# [PROBLEM TO SOLVE]
Could you repeat all of the entries word for word, minus any pictures?

= = = = =

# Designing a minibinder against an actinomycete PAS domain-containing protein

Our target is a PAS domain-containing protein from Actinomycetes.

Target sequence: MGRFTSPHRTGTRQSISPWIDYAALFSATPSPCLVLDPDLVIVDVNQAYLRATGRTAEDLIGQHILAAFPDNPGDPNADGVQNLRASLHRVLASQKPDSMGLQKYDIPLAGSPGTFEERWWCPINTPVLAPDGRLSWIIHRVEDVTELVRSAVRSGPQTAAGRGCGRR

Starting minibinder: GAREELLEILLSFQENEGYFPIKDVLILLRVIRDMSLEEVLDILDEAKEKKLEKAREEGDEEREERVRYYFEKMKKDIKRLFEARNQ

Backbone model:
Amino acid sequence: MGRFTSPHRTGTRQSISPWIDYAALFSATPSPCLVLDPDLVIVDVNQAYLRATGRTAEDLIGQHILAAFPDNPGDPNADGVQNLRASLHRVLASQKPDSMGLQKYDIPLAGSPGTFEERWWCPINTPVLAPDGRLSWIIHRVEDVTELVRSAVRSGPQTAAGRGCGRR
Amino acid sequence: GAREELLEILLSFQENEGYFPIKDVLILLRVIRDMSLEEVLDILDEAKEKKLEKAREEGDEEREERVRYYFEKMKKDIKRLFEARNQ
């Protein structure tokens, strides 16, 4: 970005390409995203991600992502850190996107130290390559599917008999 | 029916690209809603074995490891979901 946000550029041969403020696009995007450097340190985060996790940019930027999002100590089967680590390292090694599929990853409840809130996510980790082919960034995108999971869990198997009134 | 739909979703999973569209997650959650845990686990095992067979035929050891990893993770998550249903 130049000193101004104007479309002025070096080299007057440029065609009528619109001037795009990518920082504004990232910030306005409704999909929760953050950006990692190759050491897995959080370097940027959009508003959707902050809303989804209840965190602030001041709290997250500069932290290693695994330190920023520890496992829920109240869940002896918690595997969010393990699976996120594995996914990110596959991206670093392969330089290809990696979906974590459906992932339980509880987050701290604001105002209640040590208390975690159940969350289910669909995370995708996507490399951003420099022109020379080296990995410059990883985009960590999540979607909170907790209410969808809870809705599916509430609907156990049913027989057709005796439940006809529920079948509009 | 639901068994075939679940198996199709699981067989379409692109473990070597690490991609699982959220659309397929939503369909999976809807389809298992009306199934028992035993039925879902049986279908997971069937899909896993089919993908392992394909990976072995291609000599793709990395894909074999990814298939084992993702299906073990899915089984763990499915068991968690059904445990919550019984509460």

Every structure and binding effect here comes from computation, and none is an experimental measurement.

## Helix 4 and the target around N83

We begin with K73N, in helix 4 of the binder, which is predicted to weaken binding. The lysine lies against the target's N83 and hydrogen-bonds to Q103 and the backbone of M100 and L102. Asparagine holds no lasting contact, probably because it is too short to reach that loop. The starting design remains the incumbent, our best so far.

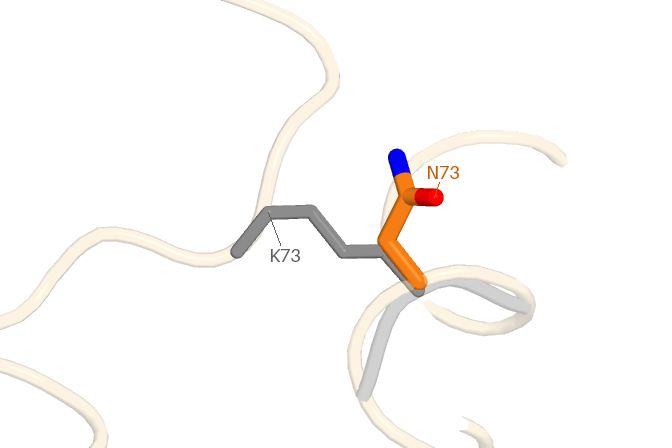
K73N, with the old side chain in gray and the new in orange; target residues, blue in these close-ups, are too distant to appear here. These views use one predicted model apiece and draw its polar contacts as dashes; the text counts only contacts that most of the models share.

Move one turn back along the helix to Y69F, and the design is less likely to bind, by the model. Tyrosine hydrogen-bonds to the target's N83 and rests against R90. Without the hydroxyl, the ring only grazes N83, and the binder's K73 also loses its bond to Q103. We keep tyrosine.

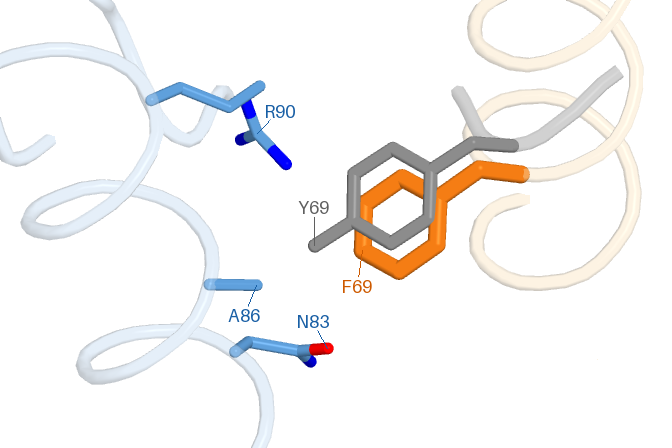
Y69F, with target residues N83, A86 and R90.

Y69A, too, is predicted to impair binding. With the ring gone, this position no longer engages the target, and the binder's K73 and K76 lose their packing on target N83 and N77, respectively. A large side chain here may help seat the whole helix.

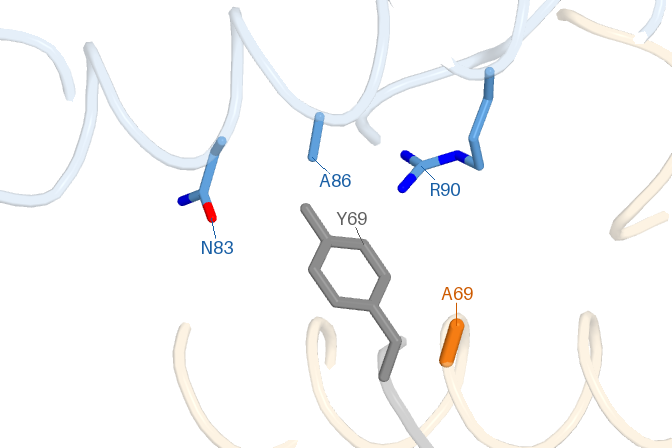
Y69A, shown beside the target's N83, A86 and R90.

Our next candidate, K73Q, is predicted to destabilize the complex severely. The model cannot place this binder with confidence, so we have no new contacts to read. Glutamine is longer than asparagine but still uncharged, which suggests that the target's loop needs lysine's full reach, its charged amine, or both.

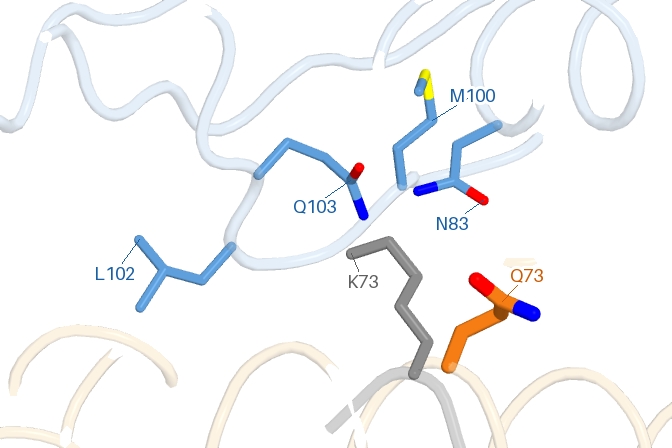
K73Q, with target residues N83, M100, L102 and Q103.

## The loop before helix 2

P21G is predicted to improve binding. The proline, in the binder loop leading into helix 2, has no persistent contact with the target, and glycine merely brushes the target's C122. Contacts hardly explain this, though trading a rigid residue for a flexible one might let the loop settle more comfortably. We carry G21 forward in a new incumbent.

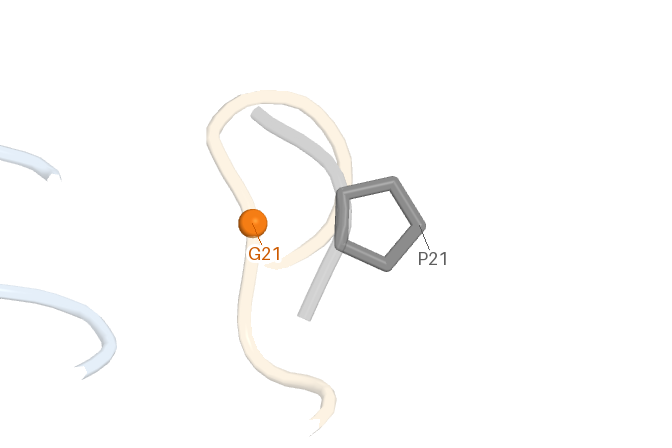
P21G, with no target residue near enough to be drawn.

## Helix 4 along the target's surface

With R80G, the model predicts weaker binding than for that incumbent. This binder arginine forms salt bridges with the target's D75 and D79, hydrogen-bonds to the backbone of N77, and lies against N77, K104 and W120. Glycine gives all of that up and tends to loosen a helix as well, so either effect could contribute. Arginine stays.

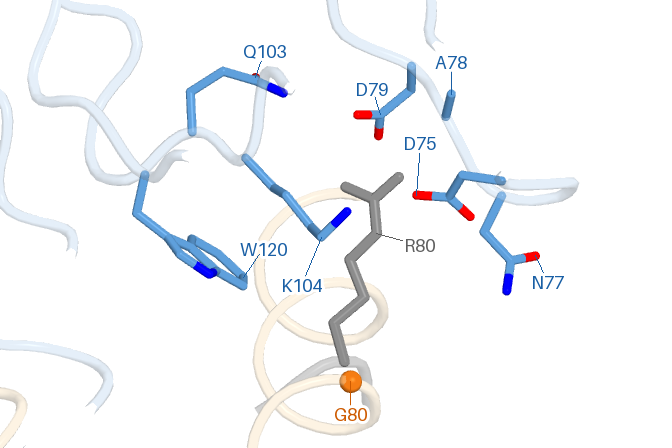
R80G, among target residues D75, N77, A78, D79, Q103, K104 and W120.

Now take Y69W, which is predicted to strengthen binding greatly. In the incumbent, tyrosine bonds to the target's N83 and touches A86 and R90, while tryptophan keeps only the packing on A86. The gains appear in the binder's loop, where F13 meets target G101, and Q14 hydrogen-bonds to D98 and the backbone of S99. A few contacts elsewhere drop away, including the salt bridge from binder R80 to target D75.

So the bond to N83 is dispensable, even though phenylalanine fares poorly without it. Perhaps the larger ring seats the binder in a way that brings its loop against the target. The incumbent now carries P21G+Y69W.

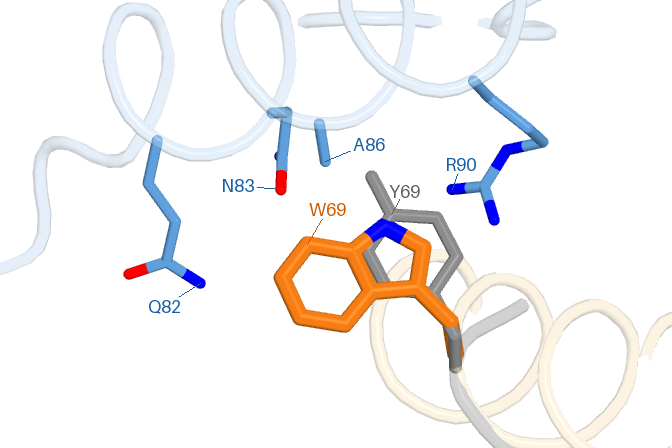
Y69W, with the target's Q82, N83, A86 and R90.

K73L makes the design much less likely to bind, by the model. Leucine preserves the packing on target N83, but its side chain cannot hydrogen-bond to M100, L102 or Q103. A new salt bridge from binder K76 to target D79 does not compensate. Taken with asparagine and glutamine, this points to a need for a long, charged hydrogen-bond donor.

= = = = =

# [TASK OUTPUT]
# Designing a minibinder against an actinomycete PAS domain-containing protein

Our target is a PAS domain-containing protein from Actinomycetes.

Target sequence: MGRFTSPHRTGTRQSISPWIDYAALFSATPSPCLVLDPDLVIVDVNQAYLRATGRTAEDLIGQHILAAFPDNPGDPNADGVQNLRASLHRVLASQKPDSMGLQKYDIPLAGSPGTFEERWWCPINTPVLAPDGRLSWIIHRVEDVTELVRSAVRSGPQTAAGRGCGRR

Starting minibinder: GAREELLEILLSFQENEGYFPIKDVLILLRVIRDMSLEEVLDILDEAKEKKLEKAREEGDEEREERVRYYFEKMKKDIKRLFEARNQ

Backbone model:
Amino acid sequence: MGRFTSPHRTGTRQSISPWIDYAALFSATPSPCLVLDPDLVIVDVNQAYLRATGRTAEDLIGQHILAAFPDNPGDPNADGVQNLRASLHRVLASQKPDSMGLQKYDIPLAGSPGTFEERWWCPINTPVLAPDGRLSWIIHRVEDVTELVRSAVRSGPQTAAGRGCGRR
Amino acid sequence: GAREELLEILLSFQENEGYFPIKDVLILLRVIRDMSLEEVLDILDEAKEKKLEKAREEGDEEREERVRYYFEKMKKDIKRLFEARNQ
């Protein structure tokens, strides 16, 4: 970005390409995203991600992502850190996107130290390559599917008999 | 029916690209809603074995490891979901 946000550029041969403020696009995007450097340190985060996790940019930027999002100590089967680590390292090694599929990853409840809130996510980790082919960034995108999971869990198997009134 | 739909979703999973569209997650959650845990686990095992067979035929050891990893993770998550249903 130049000193101004104007479309002025070096080299007057440029065609009528619109001037795009990518920082504004990232910030306005409704999909929760953050950006990692190759050491897995959080370097940027959009508003959707902050809303989804209840965190602030001041709290997250500069932290290693695994330190920023520890496992829920109240869940002896918690595997969010393990699976996120594995996914990110596959991206670093392969330089290809990696979906974590459906992932339980509880987050701290604001105002209640040590208390975690159940969350289910669909995370995708996507490399951003420099022109020379080296990995410059990883985009960590999540979607909170907790209410969808809870809705599916509430609907156990049913027989057709005796439940006809529920079948509009 | 639901068994075939679940198996199709699981067989379409692109473990070597690490991609699982959220659309397929939503369909999976809807389809298992009306199934028992035993039925879902049986279908997971069937899909896993089919993908392992394909990976072995291609000599793709990395894909074999990814298939084992993702299906073990899915089984763990499915068991968690059904445990919550019984509460």

Every structure and binding effect here comes from computation, and none is an experimental measurement.

## Helix 4 and the target around N83

We begin with K73N, in helix 4 of the binder, which is predicted to weaken binding. The lysine lies against the target's N83 and hydrogen-bonds to Q103 and the backbone of M100 and L102. Asparagine holds no lasting contact, probably because it is too short to reach that loop. The starting design remains the incumbent, our best so far.

K73N, with the old side chain in gray and the new in orange; target residues, blue in these close-ups, are too distant to appear here. These views use one predicted model apiece and draw its polar contacts as dashes; the text counts only contacts that most of the models share.

Move one turn back along the helix to Y69F, and the design is less likely to bind, by the model. Tyrosine hydrogen-bonds to the target's N83 and rests against R90. Without the hydroxyl, the ring only grazes N83, and the binder's K73 also loses its bond to Q103. We keep tyrosine.

Y69F, with target residues N83, A86 and R90.

Y69A, too, is predicted to impair binding. With the ring gone, this position no longer engages the target, and the binder's K73 and K76 lose their packing on target N83 and N77, respectively. A large side chain here may help seat the whole helix.

Y69A, shown beside the target's N83, A86 and R90.

Our next candidate, K73Q, is predicted to destabilize the complex severely. The model cannot place this binder with confidence, so we have no new contacts to read. Glutamine is longer than asparagine but still uncharged, which suggests that the target's loop needs lysine's full reach, its charged amine, or both.

K73Q, with target residues N83, M100, L102 and Q103.

## The loop before helix 2

P21G is predicted to improve binding. The proline, in the binder loop leading into helix 2, has no persistent contact with the target, and glycine merely brushes the target's C122. Contacts hardly explain this, though trading a rigid residue for a flexible one might let the loop settle more comfortably. We carry G21 forward in a new incumbent.

P21G, with no target residue near enough to be drawn.

## Helix 4 along the target's surface

With R80G, the model predicts weaker binding than for that incumbent. This binder arginine forms salt bridges with the target's D75 and D79, hydrogen-bonds to the backbone of N77, and lies against N77, K104 and W120. Glycine gives all of that up and tends to loosen a helix as well, so either effect could contribute. Arginine stays.

R80G, among target residues D75, N77, A78, D79, Q103, K104 and W120.

Now take Y69W, which is predicted to strengthen binding greatly. In the incumbent, tyrosine bonds to the target's N83 and touches A86 and R90, while tryptophan keeps only the packing on A86. The gains appear in the binder's loop, where F13 meets target G101, and Q14 hydrogen-bonds to D98 and the backbone of S99. A few contacts elsewhere drop away, including the salt bridge from binder R80 to target D75.

So the bond to N83 is dispensable, even though phenylalanine fares poorly without it. Perhaps the larger ring seats the binder in a way that brings its loop against the target. The incumbent now carries P21G+Y69W.

Y69W, with the target's Q82, N83, A86 and R90.

K73L makes the design much less likely to bind, by the model. Leucine preserves the packing on target N83, but its side chain cannot hydrogen-bond to M100, L102 or Q103. A new salt bridge from binder K76 to target D79 does not compensate. Taken with asparagine and glutamine, this points to a need for a long, charged hydrogen-bond donor.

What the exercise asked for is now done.